**Exercise objective:**
In the records below, find the line containing "P104I near target", then extract that line and all subsequent lines exactly, leaving out everything else.
◆ ◆ ◆ ◆ ◆
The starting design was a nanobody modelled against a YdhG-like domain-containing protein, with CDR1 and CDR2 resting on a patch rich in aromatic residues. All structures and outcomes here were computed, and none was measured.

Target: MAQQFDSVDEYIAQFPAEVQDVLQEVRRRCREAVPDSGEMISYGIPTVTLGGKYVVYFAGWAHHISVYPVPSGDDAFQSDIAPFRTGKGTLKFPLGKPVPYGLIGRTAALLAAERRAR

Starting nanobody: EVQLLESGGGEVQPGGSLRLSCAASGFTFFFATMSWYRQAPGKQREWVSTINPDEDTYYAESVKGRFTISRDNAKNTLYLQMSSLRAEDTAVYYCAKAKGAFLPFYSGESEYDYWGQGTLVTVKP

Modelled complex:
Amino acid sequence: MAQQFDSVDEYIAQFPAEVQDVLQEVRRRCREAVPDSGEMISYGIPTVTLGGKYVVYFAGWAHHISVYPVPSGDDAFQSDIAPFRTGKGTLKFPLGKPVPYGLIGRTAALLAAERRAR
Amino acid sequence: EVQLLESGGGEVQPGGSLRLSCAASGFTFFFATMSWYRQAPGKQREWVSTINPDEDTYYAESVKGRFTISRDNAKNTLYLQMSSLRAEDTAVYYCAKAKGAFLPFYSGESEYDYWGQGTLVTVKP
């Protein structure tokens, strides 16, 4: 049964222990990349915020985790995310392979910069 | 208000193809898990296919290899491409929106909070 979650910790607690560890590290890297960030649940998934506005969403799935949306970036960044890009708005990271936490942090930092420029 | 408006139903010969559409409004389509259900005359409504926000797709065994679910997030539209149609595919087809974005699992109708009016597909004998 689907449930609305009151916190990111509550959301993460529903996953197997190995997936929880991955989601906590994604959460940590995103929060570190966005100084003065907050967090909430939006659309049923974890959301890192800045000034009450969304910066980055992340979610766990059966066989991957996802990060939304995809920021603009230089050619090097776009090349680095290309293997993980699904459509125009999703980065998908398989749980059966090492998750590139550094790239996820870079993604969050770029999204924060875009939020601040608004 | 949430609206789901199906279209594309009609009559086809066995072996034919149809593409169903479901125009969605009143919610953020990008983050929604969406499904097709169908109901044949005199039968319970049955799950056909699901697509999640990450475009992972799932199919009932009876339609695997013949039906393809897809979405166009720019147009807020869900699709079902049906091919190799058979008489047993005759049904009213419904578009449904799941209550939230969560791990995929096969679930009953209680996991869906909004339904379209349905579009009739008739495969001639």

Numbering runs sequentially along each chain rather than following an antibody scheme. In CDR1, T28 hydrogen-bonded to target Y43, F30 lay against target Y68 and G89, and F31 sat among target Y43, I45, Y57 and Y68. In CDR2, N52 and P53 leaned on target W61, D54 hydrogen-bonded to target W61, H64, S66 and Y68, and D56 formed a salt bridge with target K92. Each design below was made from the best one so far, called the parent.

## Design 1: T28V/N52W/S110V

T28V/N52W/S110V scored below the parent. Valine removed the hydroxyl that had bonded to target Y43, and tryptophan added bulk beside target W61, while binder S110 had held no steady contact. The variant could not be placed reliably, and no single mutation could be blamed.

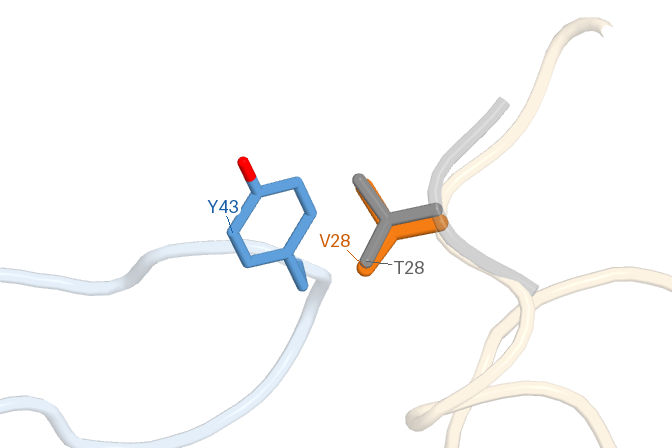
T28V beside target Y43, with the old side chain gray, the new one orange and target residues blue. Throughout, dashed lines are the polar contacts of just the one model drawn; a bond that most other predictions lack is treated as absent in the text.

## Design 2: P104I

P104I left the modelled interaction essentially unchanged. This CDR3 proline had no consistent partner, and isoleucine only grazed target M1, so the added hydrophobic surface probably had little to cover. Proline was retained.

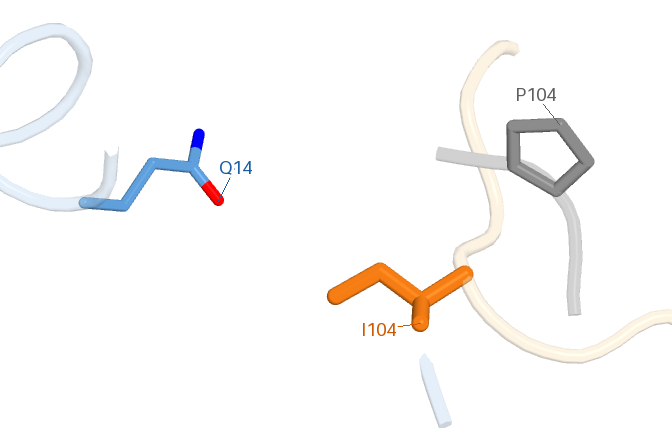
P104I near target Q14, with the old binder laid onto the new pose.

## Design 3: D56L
◆ ◆ ◆ ◆ ◆
**Exercise result:**
P104I near target Q14, with the old binder laid onto the new pose.

## Design 3: D56L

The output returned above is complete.